Work request
Take the line containing "Tutor: No, predicted" and each line after it through the end of the data below, and return them exactly, minus any pictures.

(Data for this exercise begins)

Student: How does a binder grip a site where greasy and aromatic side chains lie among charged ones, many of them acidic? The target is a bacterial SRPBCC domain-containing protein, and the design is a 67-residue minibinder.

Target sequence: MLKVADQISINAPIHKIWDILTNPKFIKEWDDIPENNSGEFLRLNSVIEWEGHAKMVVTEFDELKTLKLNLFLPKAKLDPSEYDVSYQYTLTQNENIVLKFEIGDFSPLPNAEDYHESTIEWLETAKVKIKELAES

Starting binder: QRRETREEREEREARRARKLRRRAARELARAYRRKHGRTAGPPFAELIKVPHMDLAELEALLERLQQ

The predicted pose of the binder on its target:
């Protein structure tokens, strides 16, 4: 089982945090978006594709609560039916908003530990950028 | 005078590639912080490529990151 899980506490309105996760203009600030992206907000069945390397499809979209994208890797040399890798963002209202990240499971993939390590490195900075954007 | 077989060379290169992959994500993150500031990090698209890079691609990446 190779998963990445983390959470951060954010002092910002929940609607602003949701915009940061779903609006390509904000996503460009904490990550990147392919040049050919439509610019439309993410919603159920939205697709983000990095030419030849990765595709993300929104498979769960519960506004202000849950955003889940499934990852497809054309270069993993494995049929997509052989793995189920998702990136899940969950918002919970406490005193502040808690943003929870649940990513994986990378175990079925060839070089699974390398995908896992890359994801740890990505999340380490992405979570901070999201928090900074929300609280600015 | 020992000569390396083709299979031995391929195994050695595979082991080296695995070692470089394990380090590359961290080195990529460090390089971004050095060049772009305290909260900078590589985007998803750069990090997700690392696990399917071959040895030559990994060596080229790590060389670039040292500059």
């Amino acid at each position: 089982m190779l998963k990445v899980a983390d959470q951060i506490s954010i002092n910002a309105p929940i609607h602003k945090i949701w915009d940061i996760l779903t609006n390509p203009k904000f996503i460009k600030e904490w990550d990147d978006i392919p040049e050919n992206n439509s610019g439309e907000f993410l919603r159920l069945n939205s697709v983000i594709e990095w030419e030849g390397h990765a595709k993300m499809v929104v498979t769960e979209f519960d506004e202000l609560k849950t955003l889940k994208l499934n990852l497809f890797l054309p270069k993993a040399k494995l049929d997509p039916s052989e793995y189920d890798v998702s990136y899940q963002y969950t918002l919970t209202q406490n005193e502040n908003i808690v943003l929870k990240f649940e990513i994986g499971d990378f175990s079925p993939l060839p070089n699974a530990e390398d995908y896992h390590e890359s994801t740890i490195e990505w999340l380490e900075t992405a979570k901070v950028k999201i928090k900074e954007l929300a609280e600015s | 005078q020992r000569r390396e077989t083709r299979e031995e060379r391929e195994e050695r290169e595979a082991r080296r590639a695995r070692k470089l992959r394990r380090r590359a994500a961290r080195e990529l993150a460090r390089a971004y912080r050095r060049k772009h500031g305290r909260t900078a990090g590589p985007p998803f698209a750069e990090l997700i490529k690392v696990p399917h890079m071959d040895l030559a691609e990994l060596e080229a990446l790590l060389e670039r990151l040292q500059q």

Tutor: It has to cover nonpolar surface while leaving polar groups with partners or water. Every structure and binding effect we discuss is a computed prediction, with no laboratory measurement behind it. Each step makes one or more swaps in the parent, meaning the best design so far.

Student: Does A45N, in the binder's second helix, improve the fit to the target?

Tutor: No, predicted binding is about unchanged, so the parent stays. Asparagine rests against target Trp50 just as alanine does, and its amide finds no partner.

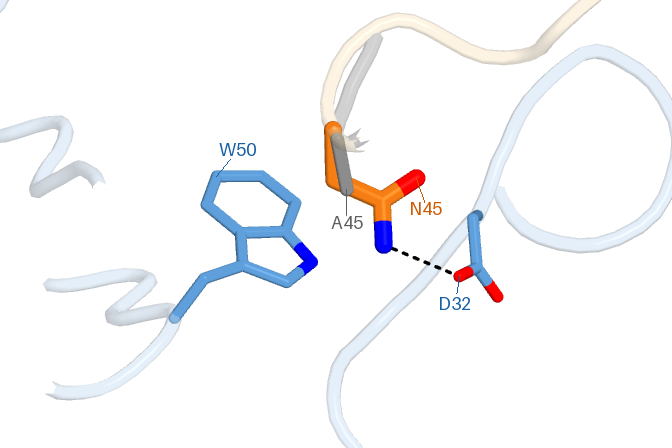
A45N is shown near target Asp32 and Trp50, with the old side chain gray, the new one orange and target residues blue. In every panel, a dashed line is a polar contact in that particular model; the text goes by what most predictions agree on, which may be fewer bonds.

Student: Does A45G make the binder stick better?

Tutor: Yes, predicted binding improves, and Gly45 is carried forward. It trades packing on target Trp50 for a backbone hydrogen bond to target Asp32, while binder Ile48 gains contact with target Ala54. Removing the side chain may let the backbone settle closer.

(Data for this exercise ends)

Result
Tutor: No, predicted binding is about unchanged, so the parent stays. Asparagine rests against target Trp50 just as alanine does, and its amide finds no partner.

A45N is shown near target Asp32 and Trp50, with the old side chain gray, the new one orange and target residues blue. In every panel, a dashed line is a polar contact in that particular model; the text goes by what most predictions agree on, which may be fewer bonds.

Student: Does A45G make the binder stick better?

Tutor: Yes, predicted binding improves, and Gly45 is carried forward. It trades packing on target Trp50 for a backbone hydrogen bond to target Asp32, while binder Ile48 gains contact with target Ala54. Removing the side chain may let the backbone settle closer.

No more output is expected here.